Sen. John Barrasso was pretty clear: there is no hypocrisy on the part of the Republican-controlled Senate by moving forward to fill the Supreme Court vacancy created with the passing of Justice Ruth Bader Ginsburg.
Wyoming’s junior senator, appearing on NBC’s Meet the Press, was repeatedly accused by host Chuck Todd of saying one thing in 2016 and another thing in 2020, but Barrasso didn’t budge.
Barrasso said Republican Leadership — four years ago and now — are merely following the rules as established by Democratic nominee for president Joe Biden when he was the chairman of the Judiciary Committee back in 1988.
“Joe Biden was clear when he said when there is a Senate of one party and a White House of the other — and he said this to President George Herbert Walker Bush — if there’s a vacancy in that final year, we will not confirm and that’s what (Republicans) did with Merrick Garland,” Barrasso said of President Obama’s selection for the Supreme Court who did not receive a hearing in 2016.
“But 29 times, Chuck, there have been vacancies in the year of a presidential election and if both the White House and the Senate are of the same party, they go forward with the confirmation,” he said.
Todd didn’t put much stock in the “division of power” argument, calling it a footnote and a new explanation.
“Not once did you say: ‘Oh, it depends on what party the Senate holds versus the party of the President,’ Todd said. “This just sounds like a power grab pure and simple.”
Barrasso didn’t flinch.
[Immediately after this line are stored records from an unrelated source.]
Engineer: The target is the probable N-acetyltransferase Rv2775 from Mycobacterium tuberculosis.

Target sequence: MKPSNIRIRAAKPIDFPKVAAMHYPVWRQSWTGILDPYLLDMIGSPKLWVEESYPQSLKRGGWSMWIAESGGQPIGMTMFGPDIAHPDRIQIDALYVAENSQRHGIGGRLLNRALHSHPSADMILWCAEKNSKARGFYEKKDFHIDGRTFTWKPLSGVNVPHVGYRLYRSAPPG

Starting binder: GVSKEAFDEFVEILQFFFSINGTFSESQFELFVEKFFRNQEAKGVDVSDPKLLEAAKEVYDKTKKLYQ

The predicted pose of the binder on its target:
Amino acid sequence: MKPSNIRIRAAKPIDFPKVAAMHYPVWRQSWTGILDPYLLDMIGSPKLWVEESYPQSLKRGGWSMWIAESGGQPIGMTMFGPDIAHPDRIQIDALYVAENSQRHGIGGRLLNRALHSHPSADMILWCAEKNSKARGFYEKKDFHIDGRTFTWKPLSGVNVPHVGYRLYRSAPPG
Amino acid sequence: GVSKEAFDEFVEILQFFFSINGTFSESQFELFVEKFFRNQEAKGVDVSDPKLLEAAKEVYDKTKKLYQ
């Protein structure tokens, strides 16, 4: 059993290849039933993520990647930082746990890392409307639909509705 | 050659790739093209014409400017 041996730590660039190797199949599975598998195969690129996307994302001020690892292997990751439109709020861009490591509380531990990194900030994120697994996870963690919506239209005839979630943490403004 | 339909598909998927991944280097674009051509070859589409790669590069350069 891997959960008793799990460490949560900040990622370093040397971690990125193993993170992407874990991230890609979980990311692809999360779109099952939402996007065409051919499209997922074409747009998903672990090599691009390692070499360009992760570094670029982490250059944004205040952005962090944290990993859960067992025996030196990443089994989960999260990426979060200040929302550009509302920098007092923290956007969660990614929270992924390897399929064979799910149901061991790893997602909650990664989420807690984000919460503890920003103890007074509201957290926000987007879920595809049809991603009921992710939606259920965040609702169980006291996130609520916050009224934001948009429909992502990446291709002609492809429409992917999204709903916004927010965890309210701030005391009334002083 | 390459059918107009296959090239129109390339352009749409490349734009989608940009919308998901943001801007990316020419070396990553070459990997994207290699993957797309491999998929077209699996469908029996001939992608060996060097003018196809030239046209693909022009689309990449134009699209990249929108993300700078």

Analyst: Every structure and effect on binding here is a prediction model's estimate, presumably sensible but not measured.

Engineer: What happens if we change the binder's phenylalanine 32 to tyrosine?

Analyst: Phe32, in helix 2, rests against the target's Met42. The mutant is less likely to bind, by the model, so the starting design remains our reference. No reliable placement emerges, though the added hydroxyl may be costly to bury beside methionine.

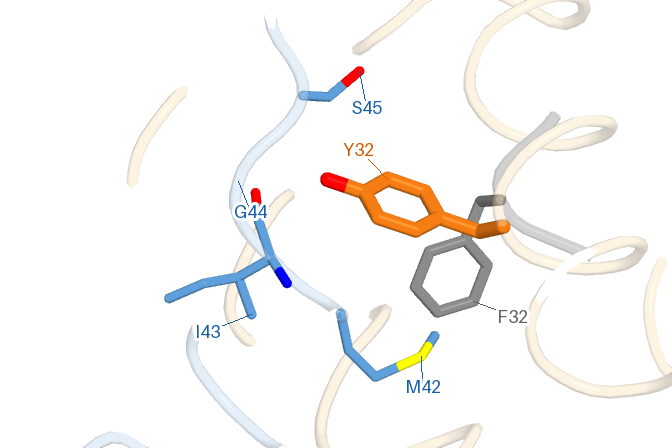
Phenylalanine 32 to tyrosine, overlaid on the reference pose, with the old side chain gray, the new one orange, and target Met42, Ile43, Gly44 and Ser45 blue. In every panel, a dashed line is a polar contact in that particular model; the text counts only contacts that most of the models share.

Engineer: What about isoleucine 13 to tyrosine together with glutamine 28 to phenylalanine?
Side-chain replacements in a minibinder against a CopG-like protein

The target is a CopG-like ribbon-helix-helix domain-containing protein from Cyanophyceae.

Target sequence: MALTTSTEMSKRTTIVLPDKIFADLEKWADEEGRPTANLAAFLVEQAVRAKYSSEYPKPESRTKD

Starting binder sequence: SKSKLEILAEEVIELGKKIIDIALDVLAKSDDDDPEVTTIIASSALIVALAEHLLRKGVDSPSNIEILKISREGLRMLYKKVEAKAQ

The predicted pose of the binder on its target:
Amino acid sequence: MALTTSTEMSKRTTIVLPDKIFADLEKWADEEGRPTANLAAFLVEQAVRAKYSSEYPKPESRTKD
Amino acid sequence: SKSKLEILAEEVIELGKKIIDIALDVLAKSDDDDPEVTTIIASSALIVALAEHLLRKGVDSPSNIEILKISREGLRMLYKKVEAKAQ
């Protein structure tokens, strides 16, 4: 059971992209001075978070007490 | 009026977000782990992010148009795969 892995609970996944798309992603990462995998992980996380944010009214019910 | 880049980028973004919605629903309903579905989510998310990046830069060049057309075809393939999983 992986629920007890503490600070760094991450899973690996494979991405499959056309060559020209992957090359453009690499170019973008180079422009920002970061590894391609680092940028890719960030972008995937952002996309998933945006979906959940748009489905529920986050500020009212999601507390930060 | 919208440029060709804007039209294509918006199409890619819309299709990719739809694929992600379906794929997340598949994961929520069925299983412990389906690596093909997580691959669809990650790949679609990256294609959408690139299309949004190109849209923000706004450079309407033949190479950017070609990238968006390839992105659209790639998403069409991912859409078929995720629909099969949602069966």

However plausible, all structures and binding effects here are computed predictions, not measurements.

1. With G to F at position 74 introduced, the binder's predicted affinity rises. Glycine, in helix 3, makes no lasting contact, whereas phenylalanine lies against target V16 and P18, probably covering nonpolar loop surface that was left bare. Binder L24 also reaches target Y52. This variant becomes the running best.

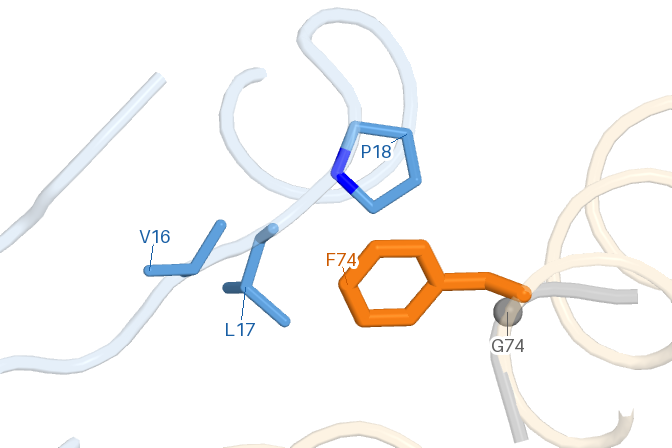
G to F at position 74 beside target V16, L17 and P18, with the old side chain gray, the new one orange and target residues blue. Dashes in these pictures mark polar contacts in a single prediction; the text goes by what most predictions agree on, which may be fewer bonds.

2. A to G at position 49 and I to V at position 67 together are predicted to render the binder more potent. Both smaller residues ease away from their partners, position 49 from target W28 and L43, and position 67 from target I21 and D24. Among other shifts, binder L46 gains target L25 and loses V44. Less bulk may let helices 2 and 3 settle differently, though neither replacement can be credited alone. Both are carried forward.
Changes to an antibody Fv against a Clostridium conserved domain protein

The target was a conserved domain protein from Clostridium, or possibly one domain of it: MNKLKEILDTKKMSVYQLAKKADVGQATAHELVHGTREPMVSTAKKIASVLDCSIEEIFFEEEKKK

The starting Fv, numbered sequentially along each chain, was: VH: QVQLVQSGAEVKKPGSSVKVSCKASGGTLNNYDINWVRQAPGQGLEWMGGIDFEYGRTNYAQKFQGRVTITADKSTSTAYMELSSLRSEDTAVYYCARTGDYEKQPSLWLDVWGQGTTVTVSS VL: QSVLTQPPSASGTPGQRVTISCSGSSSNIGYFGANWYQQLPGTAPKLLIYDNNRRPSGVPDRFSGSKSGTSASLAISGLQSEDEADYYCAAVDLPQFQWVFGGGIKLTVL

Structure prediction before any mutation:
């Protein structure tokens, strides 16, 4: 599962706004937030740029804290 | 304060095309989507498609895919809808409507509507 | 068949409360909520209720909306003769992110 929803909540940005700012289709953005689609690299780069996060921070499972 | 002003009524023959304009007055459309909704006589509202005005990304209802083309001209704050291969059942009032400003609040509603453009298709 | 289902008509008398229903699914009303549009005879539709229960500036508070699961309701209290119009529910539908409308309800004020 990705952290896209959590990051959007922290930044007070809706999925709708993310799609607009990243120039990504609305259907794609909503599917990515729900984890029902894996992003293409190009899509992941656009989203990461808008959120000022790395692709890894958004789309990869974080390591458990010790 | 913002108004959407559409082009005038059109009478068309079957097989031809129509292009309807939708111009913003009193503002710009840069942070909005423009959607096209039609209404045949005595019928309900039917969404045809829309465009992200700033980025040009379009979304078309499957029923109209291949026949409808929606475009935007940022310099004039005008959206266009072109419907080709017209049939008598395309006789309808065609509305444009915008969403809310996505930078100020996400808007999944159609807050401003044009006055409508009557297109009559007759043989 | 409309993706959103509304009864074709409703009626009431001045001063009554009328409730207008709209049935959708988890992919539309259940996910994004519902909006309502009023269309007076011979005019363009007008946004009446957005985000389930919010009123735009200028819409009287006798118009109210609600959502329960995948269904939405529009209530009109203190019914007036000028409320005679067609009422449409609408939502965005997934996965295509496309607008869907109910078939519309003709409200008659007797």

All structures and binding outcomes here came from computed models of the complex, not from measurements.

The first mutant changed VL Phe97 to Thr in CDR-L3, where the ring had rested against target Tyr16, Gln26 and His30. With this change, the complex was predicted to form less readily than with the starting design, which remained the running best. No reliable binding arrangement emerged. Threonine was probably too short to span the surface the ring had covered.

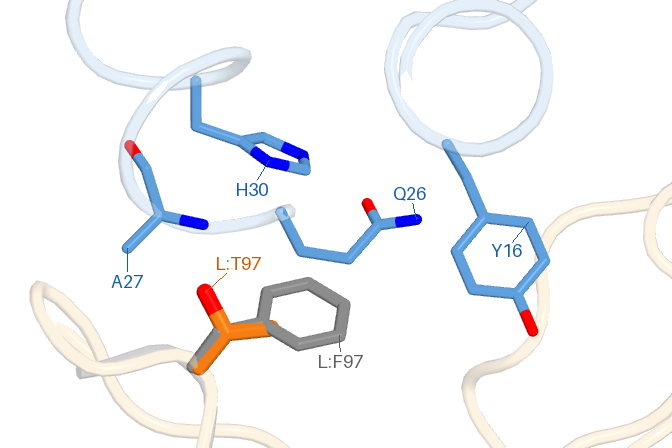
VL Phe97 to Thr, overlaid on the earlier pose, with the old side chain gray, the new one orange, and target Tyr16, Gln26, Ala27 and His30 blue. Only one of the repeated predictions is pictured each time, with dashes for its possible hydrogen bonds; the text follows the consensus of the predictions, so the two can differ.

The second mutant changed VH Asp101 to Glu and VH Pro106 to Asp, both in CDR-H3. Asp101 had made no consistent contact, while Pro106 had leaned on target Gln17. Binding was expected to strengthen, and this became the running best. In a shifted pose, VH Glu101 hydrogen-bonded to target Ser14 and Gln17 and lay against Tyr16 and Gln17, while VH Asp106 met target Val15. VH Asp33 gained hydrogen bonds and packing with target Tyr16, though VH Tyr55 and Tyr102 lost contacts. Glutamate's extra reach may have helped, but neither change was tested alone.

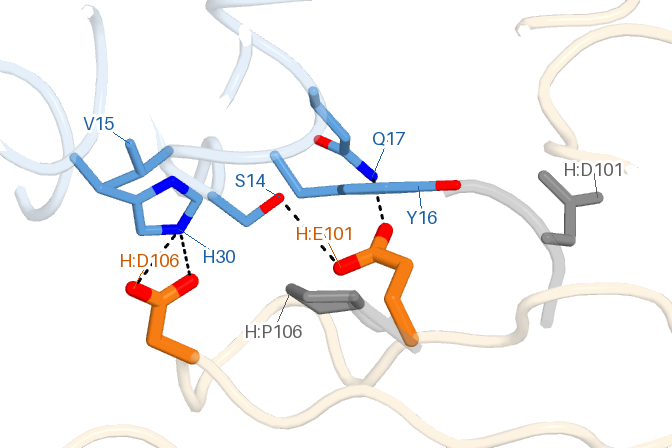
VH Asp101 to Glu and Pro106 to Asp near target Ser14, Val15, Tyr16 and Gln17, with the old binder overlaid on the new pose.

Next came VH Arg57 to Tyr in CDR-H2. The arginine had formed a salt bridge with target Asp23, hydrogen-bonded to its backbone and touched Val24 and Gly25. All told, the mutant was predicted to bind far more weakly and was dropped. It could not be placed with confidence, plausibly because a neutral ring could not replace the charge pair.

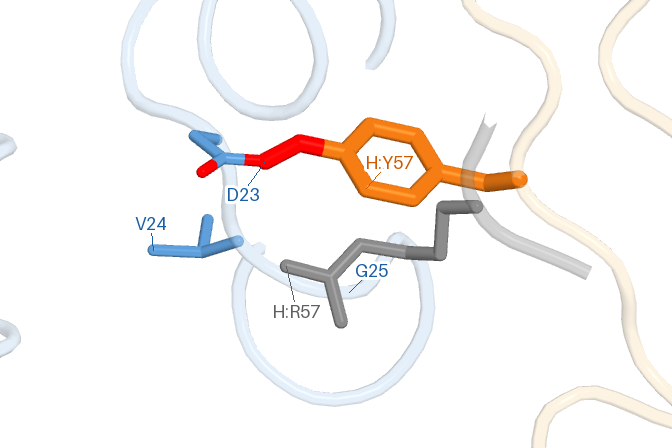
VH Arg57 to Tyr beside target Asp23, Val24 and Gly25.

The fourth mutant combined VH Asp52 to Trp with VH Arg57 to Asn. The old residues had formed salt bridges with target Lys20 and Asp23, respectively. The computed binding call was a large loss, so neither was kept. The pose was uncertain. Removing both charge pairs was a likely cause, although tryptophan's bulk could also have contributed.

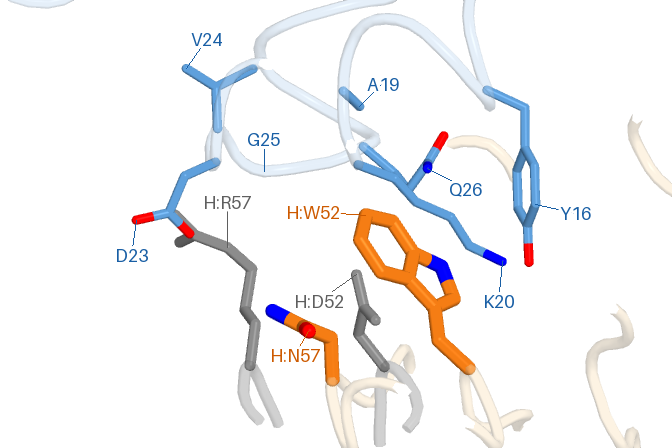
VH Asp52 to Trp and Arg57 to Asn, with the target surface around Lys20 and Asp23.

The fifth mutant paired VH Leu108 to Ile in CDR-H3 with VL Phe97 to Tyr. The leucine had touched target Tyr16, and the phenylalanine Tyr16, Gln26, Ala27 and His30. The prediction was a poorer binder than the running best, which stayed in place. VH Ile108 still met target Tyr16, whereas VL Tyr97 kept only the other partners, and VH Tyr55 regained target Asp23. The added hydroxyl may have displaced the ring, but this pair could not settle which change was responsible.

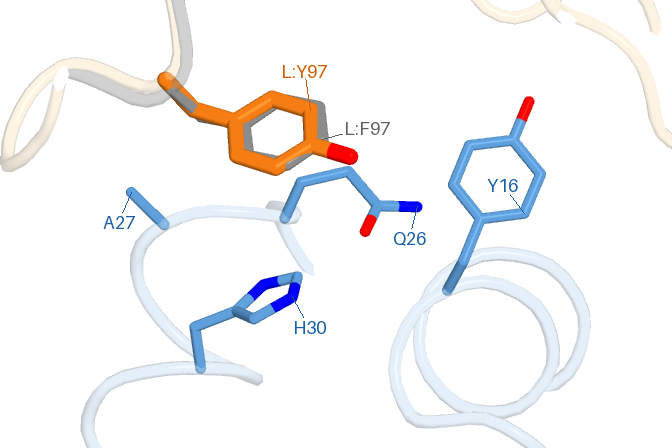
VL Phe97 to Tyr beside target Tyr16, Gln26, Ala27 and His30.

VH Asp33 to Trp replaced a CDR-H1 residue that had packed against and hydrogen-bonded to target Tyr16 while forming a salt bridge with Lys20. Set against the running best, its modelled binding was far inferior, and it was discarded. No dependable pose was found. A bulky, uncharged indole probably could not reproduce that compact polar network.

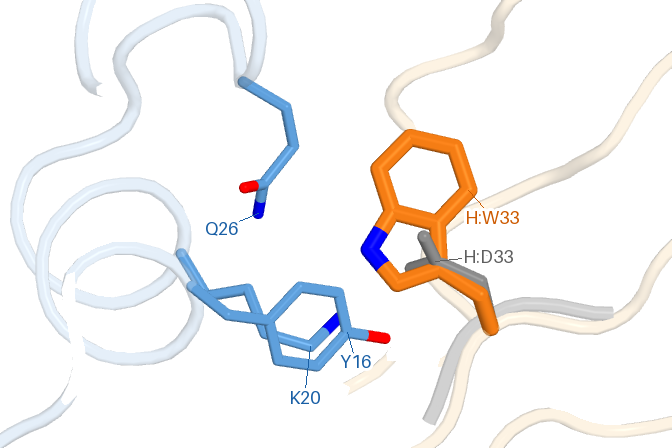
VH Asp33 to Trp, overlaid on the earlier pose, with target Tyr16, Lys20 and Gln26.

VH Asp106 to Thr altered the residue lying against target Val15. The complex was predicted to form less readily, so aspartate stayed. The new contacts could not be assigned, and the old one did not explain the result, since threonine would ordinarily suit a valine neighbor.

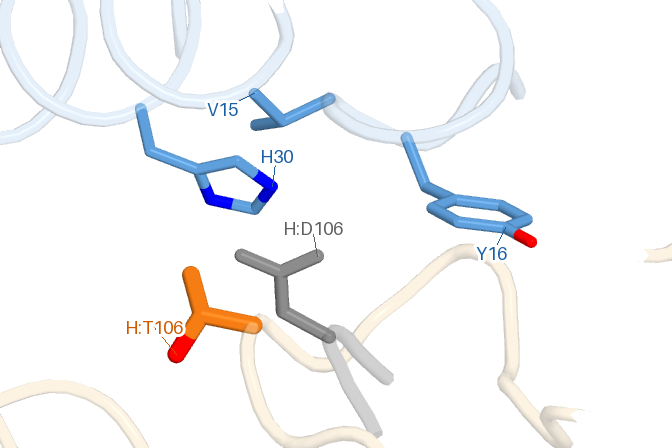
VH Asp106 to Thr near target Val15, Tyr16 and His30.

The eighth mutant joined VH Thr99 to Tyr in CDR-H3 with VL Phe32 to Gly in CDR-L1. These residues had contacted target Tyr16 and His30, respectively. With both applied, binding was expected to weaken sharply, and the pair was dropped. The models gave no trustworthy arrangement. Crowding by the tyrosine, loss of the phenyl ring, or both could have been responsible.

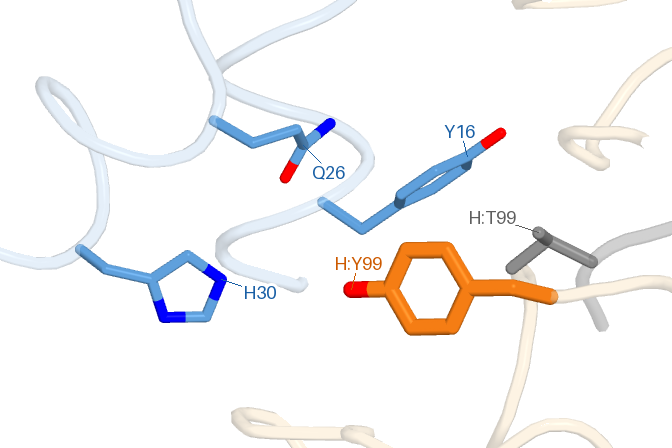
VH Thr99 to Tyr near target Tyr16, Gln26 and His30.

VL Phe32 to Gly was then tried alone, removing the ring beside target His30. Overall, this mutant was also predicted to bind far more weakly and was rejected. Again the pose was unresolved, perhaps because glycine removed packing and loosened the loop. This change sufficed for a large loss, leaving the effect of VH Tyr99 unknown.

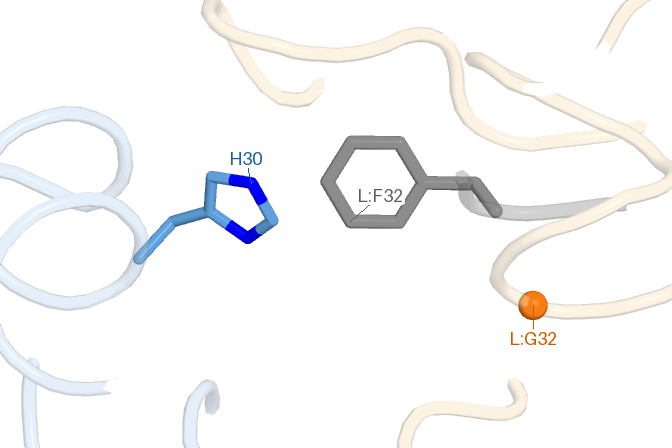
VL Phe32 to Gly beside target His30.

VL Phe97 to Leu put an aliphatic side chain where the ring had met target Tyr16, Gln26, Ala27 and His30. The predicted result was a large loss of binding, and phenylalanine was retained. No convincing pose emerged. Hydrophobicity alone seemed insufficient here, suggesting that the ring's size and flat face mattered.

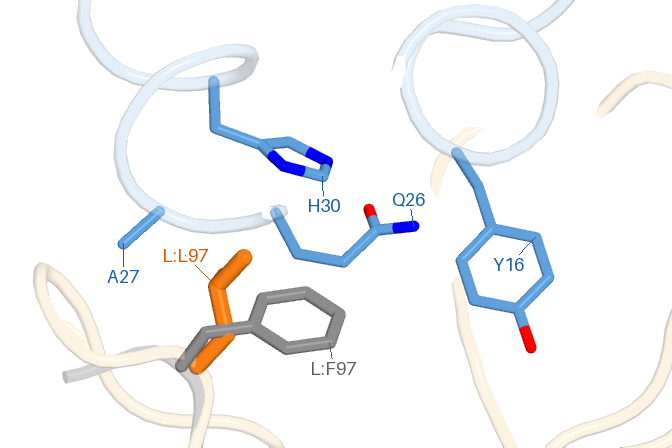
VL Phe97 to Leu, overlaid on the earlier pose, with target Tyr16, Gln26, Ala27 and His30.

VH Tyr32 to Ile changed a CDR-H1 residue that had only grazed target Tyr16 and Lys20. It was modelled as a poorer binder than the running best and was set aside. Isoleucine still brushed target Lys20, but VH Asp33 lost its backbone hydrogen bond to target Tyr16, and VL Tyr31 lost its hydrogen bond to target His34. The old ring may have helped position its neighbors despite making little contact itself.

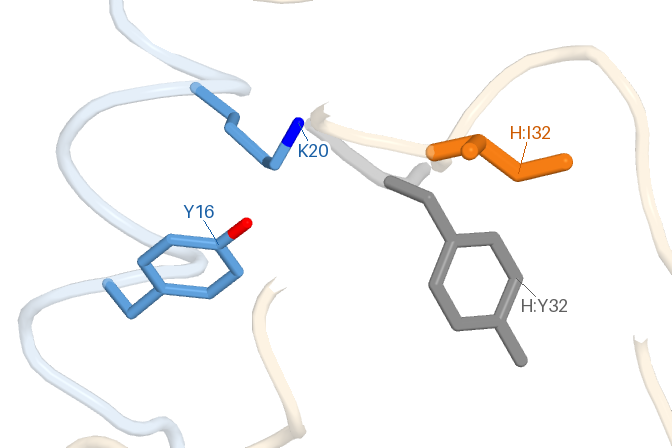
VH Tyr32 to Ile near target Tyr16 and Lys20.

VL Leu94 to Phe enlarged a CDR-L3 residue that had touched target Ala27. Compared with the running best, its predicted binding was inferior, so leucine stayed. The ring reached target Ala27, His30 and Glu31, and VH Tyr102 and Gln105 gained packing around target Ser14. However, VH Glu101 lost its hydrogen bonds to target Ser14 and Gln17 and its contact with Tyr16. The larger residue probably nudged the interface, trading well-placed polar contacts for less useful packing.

He said to Todd, again, Republicans were merely following the “Biden rule” and because the White House and the Senate are of the same party, they are going to attempt to fill the vacancy.
“I can tell you what’s going to happen. The president is going to make a nomination and I believe it’s going to be this week,” he said. “We will hold hearings and there will be a vote on the floor of the United States Senate this year.”
Clearly frustrated, Todd attempted one last time to get a different reaction from Barrasso by saying Republicans will look like hypocrites and their arguments will make “no sense to the average person.”
It didn’t work. Barrasso held strong.
“This is the consistent principle and policies that have been followed through the history of the United States when 29 vacancies occurred in years of presidential elections. We’re going to be consistent with all of that,” he said.